◆ What you will do: Write out again, exactly, the lines below starting at the one with "Changing a Minibinder" and ending at the one with "The target was".

· · · · ·

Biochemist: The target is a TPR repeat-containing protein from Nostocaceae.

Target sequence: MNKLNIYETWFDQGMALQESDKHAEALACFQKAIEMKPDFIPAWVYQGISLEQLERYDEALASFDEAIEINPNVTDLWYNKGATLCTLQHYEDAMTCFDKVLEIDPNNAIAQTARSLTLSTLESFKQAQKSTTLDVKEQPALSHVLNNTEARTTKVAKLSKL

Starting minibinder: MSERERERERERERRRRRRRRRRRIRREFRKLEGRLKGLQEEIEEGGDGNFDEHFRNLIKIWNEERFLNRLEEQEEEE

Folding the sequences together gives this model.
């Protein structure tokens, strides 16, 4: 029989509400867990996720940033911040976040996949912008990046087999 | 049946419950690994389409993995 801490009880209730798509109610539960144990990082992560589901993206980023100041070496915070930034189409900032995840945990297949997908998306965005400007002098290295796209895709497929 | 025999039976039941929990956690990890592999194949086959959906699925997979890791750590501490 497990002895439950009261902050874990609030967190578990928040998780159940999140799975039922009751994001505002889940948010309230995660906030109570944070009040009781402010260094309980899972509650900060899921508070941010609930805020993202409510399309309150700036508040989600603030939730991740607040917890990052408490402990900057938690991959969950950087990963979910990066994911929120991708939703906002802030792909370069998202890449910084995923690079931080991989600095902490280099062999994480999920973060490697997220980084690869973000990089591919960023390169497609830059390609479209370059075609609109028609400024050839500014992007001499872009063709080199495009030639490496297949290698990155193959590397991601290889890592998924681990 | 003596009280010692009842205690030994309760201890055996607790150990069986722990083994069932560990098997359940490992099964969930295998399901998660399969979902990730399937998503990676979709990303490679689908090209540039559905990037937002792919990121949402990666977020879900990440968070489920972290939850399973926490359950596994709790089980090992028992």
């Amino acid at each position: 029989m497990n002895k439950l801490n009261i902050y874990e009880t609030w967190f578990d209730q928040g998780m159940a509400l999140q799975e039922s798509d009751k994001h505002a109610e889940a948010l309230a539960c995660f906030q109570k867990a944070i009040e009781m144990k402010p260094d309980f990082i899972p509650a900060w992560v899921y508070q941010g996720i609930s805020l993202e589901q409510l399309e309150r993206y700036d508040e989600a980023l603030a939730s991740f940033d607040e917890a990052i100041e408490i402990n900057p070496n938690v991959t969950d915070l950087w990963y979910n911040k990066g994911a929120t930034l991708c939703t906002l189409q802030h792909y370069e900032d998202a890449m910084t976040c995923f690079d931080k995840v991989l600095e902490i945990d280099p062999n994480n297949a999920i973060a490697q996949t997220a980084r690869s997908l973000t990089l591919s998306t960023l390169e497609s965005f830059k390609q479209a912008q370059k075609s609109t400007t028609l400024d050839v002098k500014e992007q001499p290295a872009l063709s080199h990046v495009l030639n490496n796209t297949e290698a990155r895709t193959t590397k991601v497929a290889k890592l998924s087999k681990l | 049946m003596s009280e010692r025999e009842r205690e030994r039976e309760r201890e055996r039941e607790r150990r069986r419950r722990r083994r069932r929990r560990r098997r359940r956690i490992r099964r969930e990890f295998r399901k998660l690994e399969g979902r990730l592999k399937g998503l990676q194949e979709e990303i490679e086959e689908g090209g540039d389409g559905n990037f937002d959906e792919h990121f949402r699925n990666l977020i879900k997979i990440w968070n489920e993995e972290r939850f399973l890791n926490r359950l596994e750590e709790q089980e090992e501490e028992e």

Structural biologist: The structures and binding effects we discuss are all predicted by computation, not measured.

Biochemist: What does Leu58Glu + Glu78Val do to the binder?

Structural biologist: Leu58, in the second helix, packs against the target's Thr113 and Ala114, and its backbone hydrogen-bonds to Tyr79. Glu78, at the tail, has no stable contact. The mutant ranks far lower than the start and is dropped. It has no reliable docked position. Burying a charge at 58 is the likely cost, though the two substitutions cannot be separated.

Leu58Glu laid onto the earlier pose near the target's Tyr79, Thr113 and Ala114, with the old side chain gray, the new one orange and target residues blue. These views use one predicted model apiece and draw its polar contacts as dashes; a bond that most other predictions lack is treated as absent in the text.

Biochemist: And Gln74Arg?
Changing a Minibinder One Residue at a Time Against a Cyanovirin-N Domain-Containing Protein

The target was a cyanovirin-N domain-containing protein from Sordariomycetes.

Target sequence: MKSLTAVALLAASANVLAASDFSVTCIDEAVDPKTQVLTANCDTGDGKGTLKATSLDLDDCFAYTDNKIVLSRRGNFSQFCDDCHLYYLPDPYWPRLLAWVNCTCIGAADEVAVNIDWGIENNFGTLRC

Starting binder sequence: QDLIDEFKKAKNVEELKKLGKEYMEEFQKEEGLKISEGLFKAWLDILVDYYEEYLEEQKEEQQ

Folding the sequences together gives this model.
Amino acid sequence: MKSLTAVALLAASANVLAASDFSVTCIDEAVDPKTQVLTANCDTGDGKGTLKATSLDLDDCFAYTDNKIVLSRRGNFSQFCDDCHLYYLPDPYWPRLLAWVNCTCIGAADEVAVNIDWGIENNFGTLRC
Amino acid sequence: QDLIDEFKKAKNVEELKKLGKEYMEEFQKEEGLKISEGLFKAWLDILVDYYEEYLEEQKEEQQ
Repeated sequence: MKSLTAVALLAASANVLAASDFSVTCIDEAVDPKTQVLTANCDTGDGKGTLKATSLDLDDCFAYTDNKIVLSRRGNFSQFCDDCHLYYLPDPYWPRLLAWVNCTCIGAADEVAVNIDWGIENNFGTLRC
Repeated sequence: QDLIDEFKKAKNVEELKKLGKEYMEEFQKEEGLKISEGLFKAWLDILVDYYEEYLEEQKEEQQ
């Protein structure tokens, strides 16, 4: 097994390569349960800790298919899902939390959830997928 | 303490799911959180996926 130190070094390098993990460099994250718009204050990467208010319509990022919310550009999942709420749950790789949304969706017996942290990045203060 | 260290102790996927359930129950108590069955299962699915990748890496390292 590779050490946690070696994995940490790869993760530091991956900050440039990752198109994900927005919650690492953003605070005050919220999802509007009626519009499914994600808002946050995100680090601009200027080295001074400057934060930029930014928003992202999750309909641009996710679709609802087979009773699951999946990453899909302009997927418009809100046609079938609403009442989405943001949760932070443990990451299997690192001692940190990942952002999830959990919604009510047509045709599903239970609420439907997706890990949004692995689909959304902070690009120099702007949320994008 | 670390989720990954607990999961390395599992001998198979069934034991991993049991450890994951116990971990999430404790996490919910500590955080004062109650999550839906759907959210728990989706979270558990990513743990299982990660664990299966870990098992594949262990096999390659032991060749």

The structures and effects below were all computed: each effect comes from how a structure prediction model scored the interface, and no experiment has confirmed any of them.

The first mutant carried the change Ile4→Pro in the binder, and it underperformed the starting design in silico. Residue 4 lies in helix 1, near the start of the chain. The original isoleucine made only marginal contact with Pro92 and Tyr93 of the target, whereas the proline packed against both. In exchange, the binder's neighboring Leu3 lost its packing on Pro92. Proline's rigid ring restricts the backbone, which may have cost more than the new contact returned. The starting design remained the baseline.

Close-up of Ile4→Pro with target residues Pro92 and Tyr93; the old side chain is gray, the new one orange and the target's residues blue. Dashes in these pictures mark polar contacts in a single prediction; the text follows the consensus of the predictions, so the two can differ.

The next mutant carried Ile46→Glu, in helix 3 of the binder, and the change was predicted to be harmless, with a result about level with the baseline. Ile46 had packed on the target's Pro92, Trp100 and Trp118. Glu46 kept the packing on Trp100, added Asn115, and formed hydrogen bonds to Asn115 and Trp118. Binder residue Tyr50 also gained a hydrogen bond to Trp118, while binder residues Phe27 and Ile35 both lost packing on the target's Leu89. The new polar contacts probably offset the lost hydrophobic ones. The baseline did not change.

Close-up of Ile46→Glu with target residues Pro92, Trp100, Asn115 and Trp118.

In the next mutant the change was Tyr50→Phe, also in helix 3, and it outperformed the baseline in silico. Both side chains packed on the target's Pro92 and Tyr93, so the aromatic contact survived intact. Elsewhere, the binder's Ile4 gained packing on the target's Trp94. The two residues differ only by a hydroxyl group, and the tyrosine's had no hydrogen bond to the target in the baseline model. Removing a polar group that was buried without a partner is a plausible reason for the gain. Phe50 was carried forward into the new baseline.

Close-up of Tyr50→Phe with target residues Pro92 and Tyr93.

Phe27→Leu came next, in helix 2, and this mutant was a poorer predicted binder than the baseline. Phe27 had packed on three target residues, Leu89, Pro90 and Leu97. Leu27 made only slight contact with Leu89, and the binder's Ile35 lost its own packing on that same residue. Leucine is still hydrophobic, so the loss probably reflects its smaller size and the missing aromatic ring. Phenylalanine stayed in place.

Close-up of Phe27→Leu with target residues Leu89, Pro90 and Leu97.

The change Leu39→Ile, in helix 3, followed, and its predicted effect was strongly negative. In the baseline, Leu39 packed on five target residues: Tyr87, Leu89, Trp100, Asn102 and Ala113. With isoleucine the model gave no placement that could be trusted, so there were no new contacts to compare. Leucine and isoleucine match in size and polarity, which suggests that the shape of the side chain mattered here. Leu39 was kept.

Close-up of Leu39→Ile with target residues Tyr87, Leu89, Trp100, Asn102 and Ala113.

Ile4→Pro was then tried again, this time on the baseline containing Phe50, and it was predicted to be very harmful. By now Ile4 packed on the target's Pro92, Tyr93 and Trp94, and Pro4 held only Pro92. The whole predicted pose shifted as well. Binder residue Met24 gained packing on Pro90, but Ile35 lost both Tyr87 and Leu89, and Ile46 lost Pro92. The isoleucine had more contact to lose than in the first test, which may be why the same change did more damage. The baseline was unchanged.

· · · · ·

◆ Exercise answer:
Changing a Minibinder One Residue at a Time Against a Cyanovirin-N Domain-Containing Protein

The target was a cyanovirin-N domain-containing protein from Sordariomycetes.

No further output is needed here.